Segment Start: Recorded information

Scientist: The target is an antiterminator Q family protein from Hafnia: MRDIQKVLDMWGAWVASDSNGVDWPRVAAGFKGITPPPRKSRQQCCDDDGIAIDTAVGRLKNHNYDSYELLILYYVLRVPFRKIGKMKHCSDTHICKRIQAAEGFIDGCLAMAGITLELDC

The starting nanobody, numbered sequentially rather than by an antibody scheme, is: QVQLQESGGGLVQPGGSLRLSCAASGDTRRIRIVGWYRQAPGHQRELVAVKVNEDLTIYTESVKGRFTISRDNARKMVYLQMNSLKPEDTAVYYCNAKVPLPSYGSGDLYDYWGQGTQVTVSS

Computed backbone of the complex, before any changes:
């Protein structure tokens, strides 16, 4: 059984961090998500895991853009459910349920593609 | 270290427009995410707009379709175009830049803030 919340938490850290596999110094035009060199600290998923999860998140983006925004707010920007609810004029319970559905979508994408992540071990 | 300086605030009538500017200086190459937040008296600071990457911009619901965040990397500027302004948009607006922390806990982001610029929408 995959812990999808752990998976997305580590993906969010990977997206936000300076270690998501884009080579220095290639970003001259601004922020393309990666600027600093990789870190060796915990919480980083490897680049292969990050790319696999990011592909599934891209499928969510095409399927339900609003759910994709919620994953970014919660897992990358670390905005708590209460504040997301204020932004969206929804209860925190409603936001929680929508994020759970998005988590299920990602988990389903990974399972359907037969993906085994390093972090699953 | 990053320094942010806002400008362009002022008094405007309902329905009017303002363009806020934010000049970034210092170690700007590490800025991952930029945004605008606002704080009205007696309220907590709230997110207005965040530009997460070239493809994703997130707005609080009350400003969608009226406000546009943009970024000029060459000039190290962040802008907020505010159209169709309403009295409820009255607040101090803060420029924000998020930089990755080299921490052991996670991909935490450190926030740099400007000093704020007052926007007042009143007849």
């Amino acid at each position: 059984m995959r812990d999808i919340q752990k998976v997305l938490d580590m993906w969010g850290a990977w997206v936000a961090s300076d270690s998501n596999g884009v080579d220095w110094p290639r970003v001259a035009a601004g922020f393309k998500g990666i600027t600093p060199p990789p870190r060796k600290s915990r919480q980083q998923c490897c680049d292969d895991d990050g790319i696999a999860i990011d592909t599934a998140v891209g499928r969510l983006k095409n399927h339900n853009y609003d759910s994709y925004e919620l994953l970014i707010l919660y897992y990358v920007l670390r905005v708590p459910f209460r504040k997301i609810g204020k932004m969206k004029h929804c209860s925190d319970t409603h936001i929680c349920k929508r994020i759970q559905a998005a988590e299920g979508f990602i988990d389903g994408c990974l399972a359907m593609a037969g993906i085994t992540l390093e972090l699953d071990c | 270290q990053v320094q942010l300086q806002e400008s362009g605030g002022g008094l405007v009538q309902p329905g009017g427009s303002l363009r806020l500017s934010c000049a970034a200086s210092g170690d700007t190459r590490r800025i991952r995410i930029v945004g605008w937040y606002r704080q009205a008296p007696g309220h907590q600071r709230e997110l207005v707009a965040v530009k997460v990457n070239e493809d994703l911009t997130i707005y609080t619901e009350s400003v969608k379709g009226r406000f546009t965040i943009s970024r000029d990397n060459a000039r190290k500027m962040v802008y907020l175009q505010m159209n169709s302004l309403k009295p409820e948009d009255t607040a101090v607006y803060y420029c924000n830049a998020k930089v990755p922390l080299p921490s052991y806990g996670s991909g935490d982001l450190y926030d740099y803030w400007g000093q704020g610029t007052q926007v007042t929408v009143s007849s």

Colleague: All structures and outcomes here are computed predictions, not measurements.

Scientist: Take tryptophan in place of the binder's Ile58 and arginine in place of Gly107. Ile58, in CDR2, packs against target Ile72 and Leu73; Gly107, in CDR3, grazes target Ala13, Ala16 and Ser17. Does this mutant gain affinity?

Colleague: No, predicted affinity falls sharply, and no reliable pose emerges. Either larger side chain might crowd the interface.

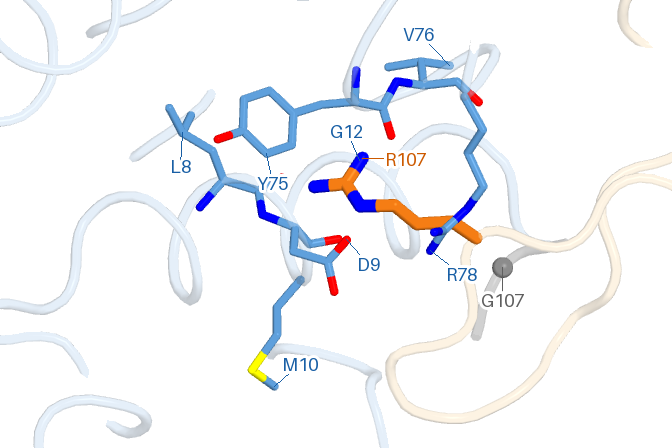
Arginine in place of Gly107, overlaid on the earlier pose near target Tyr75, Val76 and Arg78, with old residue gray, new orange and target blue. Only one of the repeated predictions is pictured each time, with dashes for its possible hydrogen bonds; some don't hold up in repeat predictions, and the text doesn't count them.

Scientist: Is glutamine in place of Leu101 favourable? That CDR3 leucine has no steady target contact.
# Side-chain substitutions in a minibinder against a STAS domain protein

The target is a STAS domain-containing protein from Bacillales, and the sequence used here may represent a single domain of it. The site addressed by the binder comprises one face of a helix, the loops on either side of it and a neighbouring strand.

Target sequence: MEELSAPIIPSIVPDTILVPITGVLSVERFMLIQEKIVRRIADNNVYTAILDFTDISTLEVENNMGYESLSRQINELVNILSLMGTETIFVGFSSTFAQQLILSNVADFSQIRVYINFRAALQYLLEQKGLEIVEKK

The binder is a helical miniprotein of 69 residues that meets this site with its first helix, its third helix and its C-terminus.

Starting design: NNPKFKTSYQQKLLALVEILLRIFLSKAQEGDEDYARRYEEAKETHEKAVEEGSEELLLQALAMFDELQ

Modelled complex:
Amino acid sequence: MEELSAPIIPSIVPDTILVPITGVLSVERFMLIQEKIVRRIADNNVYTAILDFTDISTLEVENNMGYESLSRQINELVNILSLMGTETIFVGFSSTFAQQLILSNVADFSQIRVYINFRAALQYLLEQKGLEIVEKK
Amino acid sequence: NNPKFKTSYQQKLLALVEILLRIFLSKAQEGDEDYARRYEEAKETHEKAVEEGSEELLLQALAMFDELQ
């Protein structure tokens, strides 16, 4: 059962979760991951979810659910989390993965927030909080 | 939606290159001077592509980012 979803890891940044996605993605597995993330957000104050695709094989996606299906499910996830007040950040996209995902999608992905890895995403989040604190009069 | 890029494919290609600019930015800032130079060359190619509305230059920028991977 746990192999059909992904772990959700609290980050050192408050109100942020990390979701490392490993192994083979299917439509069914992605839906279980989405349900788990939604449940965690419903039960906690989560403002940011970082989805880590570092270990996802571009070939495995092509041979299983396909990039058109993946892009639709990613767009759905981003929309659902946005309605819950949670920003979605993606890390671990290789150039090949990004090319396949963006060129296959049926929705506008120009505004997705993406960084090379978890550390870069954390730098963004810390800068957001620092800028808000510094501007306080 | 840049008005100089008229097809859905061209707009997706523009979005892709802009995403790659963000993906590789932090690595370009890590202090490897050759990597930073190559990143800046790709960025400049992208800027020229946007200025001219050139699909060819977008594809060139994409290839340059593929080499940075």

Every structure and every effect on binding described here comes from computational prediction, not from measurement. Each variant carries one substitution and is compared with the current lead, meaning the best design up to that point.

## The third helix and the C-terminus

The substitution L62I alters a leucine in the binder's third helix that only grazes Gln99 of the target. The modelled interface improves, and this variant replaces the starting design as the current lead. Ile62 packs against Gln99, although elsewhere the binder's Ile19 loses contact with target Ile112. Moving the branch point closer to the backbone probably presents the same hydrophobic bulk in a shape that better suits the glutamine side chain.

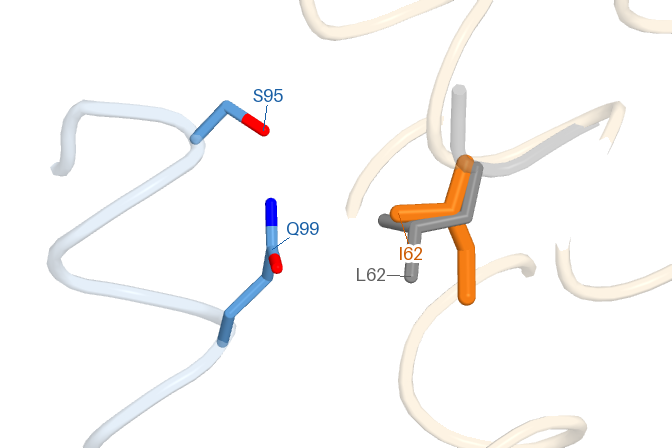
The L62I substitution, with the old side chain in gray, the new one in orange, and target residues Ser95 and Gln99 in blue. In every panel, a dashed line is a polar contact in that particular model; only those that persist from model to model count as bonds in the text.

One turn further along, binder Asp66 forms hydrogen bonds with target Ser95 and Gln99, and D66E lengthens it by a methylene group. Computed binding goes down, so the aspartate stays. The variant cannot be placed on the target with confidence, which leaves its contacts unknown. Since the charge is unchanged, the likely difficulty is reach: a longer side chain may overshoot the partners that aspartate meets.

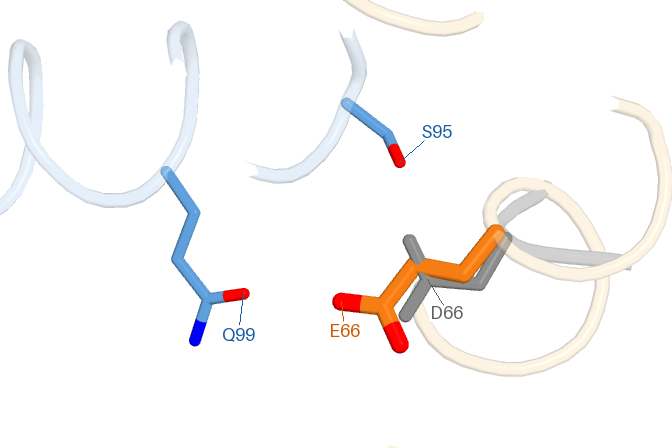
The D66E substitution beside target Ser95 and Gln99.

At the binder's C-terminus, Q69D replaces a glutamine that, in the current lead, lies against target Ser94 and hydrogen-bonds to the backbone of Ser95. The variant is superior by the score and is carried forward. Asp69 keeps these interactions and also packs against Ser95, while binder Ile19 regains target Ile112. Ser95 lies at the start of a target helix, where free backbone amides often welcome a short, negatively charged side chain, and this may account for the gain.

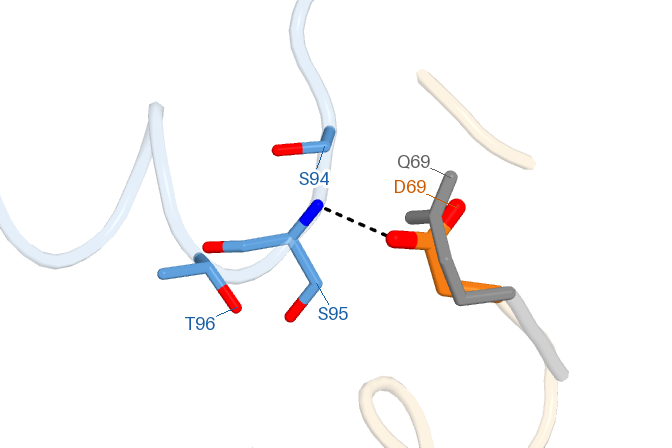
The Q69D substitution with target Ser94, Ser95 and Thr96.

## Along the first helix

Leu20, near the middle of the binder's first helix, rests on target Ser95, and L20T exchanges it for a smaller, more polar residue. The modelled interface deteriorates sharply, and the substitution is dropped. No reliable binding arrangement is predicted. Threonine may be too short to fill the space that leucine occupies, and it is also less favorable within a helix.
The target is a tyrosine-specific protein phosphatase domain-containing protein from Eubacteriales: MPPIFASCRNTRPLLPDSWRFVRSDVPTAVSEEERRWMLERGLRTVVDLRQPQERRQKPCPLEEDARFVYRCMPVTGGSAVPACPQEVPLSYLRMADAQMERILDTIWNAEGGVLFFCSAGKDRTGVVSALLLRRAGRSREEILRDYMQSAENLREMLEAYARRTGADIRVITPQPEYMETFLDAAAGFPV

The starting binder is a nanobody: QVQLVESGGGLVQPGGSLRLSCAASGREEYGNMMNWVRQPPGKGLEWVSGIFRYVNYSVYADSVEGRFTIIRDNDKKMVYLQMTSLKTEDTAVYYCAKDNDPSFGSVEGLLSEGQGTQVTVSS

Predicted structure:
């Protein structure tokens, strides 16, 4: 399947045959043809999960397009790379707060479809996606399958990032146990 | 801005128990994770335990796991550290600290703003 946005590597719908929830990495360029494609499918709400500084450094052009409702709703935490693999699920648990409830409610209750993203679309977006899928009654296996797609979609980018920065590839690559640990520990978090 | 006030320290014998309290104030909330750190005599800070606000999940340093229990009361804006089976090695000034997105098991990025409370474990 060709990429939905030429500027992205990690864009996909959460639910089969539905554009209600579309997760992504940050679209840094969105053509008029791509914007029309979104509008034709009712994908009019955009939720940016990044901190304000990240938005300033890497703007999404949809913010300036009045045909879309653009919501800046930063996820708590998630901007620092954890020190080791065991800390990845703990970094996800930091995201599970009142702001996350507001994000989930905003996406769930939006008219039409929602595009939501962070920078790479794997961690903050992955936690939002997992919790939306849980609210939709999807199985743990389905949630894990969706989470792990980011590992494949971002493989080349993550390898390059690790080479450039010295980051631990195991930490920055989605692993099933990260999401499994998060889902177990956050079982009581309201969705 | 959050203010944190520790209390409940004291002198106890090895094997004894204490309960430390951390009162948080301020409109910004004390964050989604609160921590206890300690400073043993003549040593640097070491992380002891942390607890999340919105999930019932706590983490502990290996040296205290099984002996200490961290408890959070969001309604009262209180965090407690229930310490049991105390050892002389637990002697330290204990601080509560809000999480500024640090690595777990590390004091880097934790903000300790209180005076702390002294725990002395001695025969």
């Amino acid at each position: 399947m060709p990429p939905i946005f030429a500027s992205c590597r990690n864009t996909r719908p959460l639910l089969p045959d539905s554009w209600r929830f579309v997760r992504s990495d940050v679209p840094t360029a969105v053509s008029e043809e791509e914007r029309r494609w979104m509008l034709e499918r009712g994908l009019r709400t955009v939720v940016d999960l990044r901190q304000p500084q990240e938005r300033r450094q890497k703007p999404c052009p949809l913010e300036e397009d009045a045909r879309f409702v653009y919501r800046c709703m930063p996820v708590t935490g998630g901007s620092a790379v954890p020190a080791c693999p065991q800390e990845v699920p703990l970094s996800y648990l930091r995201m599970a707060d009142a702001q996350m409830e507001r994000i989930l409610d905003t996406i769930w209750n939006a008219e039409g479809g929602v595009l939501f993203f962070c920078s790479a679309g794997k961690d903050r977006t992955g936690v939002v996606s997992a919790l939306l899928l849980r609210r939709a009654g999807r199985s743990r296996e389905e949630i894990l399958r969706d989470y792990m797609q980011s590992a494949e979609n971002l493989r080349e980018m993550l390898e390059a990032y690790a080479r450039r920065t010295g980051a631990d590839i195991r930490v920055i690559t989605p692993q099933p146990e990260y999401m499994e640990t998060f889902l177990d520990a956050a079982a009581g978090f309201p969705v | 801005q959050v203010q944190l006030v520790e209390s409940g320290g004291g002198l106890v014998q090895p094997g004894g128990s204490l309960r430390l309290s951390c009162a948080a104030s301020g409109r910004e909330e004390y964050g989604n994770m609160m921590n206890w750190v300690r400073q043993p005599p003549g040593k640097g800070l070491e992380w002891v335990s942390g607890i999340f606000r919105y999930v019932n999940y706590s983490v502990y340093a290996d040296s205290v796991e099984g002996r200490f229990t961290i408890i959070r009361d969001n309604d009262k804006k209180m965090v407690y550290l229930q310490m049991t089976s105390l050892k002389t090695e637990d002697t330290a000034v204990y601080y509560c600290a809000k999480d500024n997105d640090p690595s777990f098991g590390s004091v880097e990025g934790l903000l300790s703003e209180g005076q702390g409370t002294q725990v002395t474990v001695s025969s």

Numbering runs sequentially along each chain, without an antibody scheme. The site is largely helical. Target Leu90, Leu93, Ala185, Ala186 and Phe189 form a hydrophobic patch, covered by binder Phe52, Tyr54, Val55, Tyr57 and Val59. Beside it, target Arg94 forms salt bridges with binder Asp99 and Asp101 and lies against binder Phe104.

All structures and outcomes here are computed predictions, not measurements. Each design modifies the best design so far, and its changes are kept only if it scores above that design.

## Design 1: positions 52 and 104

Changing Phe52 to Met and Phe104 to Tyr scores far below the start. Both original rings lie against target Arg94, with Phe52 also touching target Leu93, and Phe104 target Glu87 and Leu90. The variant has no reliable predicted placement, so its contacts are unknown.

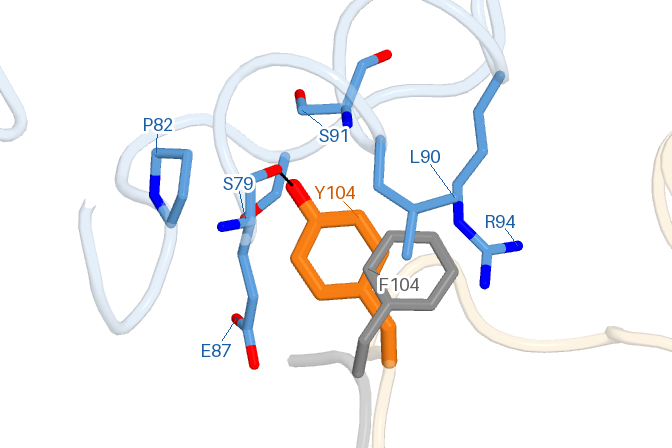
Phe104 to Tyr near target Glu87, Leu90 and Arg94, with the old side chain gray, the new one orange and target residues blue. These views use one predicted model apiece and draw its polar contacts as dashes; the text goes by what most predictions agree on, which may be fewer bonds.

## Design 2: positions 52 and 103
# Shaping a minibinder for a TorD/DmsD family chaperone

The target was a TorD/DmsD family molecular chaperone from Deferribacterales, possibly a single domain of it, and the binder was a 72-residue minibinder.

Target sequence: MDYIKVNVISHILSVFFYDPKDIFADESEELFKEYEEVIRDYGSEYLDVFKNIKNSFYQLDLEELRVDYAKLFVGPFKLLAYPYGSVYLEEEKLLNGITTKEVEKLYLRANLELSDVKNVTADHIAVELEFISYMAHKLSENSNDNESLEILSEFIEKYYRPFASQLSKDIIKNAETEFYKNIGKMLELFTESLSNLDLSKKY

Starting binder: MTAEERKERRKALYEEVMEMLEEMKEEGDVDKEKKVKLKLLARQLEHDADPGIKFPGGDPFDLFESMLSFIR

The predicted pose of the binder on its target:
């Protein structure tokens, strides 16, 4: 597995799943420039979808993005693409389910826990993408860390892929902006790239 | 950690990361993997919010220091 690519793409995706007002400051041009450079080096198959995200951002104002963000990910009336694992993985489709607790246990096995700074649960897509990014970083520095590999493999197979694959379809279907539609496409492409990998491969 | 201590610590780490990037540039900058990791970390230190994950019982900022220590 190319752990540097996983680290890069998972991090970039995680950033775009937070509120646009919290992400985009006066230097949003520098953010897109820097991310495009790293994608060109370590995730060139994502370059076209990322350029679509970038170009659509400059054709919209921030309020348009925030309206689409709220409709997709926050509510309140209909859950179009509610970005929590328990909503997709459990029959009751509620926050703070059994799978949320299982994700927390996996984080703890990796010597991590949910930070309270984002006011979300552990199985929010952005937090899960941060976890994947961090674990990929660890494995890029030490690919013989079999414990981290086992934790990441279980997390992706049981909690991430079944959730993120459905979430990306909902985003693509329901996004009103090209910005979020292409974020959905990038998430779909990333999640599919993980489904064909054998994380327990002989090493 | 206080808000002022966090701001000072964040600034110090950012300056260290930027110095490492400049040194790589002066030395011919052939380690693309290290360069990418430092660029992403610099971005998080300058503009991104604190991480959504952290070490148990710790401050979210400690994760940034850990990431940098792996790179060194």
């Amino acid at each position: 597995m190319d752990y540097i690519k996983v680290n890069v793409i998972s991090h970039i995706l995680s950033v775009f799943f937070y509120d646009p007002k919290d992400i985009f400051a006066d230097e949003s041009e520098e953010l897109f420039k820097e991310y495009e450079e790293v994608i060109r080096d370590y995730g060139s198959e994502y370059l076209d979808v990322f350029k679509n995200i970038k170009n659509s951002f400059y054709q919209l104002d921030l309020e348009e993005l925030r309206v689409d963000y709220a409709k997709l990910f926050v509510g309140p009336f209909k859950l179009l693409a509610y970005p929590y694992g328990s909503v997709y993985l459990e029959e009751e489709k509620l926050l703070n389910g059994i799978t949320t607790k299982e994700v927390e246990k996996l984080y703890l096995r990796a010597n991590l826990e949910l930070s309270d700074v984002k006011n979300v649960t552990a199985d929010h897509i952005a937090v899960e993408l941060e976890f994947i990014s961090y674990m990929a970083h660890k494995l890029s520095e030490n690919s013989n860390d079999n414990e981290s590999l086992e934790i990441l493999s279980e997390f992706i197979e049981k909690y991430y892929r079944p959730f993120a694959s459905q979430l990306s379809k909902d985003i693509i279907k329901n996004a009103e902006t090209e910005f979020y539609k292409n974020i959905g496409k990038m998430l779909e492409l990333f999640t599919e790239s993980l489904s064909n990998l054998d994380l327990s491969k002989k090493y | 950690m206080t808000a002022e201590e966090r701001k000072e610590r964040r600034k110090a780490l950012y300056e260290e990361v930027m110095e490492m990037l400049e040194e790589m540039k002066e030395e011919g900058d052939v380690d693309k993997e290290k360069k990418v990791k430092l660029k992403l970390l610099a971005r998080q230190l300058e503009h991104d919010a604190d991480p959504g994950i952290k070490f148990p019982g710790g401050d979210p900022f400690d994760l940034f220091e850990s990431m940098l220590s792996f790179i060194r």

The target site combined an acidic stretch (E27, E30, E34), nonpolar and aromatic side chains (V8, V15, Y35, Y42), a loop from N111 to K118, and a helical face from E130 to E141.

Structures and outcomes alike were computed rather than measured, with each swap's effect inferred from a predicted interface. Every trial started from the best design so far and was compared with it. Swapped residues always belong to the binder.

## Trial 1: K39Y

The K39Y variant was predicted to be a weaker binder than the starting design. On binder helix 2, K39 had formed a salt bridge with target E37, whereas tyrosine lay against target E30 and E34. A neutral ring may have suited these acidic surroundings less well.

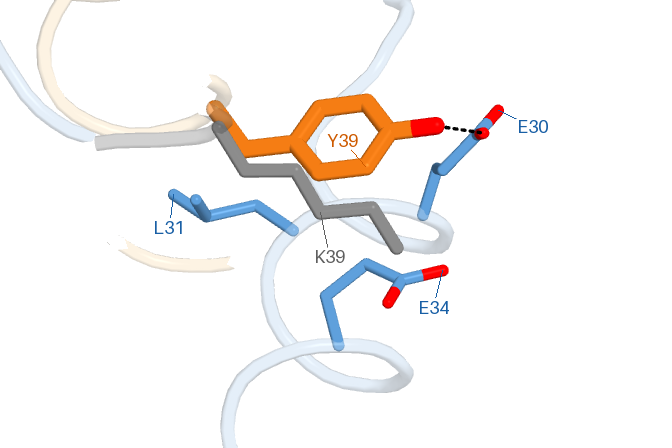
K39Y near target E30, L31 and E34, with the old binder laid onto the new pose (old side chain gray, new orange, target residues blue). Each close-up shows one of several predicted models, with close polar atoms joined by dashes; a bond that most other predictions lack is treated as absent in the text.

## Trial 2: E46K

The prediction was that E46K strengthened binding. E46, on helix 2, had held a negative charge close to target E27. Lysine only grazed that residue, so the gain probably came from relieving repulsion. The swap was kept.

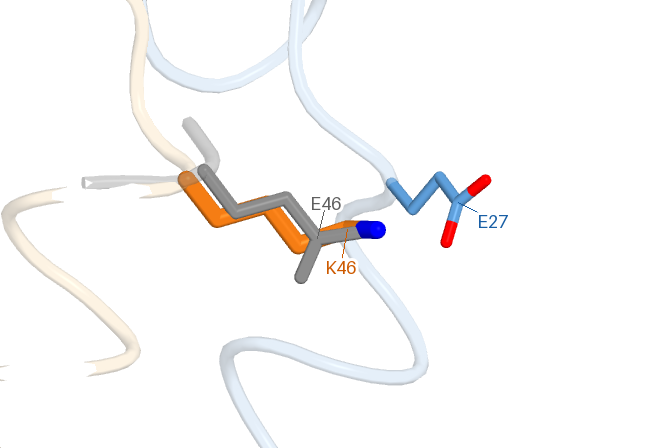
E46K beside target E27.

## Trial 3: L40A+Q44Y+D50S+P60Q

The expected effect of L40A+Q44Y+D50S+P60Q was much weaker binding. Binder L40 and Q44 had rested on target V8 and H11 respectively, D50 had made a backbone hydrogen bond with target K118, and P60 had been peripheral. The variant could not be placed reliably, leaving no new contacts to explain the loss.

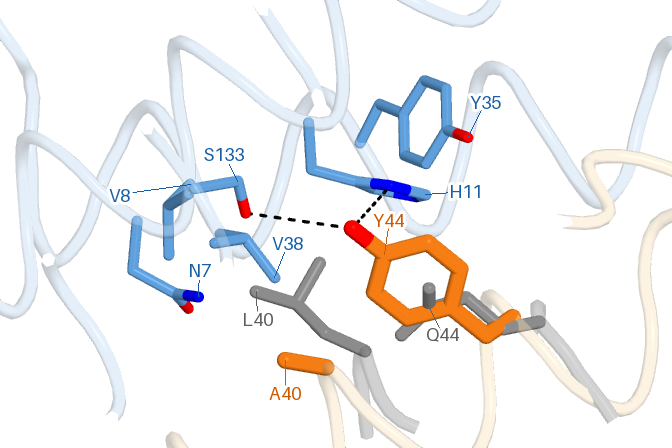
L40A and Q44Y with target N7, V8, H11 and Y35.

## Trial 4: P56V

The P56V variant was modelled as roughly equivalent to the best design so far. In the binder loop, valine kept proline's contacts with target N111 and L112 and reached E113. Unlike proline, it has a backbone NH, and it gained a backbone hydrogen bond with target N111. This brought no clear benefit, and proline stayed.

Segment End: Recorded information

→ Task goal
Lines from the start of the records through the one containing "Computed backbone of" are what should be retyped, exactly and in full, both ends included.

→ Expected answer
Scientist: The target is an antiterminator Q family protein from Hafnia: MRDIQKVLDMWGAWVASDSNGVDWPRVAAGFKGITPPPRKSRQQCCDDDGIAIDTAVGRLKNHNYDSYELLILYYVLRVPFRKIGKMKHCSDTHICKRIQAAEGFIDGCLAMAGITLELDC

The starting nanobody, numbered sequentially rather than by an antibody scheme, is: QVQLQESGGGLVQPGGSLRLSCAASGDTRRIRIVGWYRQAPGHQRELVAVKVNEDLTIYTESVKGRFTISRDNARKMVYLQMNSLKPEDTAVYYCNAKVPLPSYGSGDLYDYWGQGTQVTVSS

Computed backbone of the complex, before any changes:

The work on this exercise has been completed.